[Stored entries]
━━━━━━━━━━━━━━━━━━━━

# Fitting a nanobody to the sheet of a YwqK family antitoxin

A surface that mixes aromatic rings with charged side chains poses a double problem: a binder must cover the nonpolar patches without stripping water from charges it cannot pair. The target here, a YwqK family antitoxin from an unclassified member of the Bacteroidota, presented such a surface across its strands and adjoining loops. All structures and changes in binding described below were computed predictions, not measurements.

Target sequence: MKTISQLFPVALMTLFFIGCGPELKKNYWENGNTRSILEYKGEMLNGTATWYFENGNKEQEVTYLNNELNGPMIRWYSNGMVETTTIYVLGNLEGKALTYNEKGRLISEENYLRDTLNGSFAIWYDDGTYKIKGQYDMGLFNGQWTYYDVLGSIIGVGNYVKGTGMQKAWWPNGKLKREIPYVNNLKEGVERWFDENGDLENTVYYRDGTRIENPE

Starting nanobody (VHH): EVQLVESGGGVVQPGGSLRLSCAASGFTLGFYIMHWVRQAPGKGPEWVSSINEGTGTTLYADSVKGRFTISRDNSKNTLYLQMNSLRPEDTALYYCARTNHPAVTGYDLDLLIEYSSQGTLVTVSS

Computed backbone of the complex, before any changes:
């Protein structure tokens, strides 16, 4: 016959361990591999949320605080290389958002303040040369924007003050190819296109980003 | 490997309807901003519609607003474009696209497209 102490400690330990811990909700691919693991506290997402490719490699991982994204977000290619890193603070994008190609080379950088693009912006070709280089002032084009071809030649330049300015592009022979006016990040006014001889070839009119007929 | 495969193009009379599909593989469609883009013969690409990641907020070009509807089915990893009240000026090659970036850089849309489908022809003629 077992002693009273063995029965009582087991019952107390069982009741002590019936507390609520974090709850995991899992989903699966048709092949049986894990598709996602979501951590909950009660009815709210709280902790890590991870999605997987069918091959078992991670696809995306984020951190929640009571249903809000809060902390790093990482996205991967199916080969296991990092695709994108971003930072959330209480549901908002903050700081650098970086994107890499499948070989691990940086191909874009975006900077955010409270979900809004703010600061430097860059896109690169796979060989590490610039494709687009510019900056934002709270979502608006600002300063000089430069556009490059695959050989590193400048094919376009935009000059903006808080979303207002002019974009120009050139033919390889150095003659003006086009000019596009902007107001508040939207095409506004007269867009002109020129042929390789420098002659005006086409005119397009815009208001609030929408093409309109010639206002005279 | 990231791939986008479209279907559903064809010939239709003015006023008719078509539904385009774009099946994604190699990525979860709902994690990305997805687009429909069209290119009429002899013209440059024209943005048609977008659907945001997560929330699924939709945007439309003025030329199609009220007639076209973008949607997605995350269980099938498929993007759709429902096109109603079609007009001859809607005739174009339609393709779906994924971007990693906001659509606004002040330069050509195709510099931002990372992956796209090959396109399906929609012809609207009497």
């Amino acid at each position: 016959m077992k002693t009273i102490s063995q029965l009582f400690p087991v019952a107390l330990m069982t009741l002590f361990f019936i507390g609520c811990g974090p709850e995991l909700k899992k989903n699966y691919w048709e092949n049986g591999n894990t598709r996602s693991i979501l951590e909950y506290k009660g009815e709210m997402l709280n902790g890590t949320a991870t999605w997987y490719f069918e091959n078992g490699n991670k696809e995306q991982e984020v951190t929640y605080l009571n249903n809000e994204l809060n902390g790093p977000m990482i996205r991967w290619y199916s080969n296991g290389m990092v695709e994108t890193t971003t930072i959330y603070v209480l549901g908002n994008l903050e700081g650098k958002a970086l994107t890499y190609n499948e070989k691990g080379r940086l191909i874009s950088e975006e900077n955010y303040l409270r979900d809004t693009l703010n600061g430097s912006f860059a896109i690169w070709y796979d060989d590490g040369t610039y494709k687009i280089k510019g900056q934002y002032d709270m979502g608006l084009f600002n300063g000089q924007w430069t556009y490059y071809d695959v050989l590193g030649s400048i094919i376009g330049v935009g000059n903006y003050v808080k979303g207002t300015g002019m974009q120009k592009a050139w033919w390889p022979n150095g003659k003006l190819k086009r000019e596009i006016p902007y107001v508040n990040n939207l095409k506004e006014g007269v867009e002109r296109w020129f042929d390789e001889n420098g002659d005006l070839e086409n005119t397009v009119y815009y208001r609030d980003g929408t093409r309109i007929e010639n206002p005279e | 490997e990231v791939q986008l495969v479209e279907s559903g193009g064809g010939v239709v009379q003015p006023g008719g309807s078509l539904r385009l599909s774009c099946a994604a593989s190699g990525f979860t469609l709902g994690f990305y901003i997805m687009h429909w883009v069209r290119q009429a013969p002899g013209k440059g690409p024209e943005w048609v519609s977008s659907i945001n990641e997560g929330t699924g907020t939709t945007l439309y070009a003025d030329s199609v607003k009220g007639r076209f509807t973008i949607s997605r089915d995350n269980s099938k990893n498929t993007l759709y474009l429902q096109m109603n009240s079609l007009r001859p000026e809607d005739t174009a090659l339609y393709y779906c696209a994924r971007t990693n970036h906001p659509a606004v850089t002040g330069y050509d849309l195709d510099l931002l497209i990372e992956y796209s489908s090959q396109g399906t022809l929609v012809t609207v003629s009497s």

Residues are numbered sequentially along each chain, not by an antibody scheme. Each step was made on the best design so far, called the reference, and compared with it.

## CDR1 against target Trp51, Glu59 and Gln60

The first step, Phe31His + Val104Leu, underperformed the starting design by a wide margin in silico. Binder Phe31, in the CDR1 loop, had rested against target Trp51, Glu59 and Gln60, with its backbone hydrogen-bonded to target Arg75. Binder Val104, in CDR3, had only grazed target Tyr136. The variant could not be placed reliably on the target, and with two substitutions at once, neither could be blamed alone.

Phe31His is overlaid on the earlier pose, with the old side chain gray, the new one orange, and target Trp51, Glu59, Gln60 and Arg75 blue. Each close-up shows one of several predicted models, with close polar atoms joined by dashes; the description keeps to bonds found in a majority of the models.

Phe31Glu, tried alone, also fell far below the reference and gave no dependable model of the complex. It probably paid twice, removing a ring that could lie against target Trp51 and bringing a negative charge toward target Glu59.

━━━━━━━━━━━━━━━━━━━━

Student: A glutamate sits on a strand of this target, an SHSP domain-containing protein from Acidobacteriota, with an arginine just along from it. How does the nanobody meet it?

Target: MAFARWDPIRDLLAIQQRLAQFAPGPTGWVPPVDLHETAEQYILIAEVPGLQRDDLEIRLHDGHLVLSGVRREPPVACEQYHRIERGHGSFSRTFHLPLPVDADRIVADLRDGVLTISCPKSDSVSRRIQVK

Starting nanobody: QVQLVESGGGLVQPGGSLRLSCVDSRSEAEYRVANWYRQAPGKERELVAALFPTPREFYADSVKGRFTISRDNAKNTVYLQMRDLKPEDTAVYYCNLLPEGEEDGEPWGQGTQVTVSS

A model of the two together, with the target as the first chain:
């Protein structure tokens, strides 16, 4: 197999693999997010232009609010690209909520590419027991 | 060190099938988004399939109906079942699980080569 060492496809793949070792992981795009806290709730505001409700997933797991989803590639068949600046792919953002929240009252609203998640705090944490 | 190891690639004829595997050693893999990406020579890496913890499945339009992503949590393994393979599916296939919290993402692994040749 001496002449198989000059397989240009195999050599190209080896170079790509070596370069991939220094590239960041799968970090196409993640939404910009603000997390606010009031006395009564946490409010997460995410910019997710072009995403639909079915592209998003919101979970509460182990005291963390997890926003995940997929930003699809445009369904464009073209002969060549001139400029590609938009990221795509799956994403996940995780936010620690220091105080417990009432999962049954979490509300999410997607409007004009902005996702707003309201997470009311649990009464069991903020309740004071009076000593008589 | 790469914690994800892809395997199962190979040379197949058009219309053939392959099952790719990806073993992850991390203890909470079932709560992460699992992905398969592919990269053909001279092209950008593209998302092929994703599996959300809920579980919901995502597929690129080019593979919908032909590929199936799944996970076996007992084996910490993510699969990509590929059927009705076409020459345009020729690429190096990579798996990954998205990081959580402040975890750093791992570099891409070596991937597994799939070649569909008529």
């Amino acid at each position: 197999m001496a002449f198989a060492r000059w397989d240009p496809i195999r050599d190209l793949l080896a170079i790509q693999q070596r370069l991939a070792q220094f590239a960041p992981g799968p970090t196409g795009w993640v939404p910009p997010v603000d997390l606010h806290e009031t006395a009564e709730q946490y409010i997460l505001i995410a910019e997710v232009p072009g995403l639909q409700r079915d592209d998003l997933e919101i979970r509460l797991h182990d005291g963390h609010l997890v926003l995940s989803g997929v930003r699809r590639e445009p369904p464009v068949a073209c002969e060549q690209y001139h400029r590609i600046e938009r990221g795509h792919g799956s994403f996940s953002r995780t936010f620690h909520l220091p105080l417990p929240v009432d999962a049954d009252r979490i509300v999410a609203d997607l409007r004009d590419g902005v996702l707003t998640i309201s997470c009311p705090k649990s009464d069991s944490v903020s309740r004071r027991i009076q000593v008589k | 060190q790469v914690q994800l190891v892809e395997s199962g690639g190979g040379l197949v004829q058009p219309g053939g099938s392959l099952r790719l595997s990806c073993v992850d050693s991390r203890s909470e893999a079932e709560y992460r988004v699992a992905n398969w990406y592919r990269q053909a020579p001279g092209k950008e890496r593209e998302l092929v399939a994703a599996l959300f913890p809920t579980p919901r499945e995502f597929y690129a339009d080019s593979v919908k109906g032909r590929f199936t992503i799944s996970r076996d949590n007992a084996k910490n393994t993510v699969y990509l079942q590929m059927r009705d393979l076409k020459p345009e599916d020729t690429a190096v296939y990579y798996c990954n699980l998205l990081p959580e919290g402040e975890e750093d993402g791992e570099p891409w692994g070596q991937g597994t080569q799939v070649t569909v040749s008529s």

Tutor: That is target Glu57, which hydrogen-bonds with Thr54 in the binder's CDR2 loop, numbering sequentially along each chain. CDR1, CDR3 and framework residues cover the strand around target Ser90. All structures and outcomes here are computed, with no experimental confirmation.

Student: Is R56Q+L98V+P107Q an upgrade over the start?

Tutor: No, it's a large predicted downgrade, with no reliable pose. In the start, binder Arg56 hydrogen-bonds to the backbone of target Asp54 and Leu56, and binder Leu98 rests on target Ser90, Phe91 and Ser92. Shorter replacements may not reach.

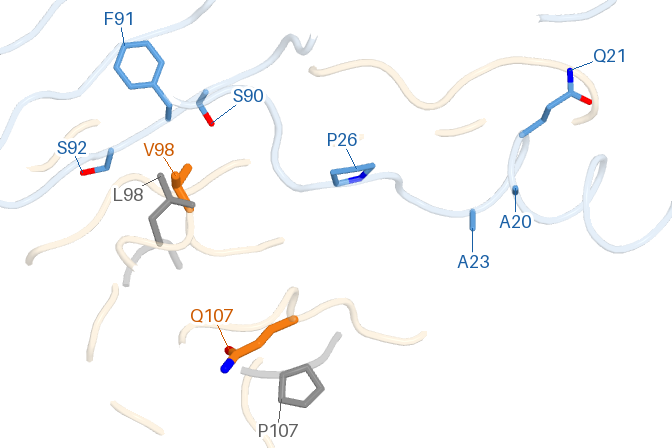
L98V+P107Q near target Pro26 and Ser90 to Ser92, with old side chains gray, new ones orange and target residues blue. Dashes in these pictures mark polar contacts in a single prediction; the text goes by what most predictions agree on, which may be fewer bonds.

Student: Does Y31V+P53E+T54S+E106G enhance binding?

━━━━━━━━━━━━━━━━━━━━

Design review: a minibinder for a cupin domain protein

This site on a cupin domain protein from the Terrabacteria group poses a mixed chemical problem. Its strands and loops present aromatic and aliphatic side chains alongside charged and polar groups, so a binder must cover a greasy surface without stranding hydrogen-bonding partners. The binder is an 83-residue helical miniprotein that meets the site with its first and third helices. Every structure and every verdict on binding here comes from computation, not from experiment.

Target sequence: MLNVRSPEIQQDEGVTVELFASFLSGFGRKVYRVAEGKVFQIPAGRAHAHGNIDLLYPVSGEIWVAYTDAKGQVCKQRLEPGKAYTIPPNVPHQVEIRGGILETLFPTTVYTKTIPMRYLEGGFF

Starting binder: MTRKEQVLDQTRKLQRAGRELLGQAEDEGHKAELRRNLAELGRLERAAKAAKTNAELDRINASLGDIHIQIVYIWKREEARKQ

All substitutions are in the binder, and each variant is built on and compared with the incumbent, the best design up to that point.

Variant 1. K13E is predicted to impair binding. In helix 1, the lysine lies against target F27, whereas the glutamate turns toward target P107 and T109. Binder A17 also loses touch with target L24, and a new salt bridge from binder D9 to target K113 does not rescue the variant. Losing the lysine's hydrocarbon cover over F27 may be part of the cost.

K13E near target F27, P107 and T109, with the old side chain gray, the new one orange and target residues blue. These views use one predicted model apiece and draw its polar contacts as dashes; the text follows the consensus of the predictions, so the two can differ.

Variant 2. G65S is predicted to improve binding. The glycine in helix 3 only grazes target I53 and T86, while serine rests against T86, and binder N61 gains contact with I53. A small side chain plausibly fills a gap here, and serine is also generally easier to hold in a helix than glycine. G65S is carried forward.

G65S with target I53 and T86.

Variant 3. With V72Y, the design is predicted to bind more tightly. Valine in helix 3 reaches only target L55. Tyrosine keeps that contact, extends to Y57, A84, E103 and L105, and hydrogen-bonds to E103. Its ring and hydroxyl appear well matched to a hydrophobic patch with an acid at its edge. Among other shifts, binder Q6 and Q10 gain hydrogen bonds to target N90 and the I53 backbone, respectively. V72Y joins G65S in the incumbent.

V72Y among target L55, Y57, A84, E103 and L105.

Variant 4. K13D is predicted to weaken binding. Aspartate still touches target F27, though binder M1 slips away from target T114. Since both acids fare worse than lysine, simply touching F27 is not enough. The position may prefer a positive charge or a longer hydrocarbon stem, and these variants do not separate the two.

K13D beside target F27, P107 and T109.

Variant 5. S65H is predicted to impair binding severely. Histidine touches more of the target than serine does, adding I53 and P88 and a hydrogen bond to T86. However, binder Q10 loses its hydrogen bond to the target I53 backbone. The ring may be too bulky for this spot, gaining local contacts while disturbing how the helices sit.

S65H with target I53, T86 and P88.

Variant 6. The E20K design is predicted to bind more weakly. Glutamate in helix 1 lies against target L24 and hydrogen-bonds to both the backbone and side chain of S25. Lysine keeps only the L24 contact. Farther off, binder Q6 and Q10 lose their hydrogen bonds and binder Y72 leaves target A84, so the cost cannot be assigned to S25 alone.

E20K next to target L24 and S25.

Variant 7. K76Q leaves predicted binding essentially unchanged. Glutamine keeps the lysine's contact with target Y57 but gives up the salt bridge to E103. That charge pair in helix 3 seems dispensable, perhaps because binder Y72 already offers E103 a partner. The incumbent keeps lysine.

━━━━━━━━━━━━━━━━━━━━

Work item: Each line in the data above either holds "complex" or does not. State how many do, as a bare number.

Result of this exercise: 2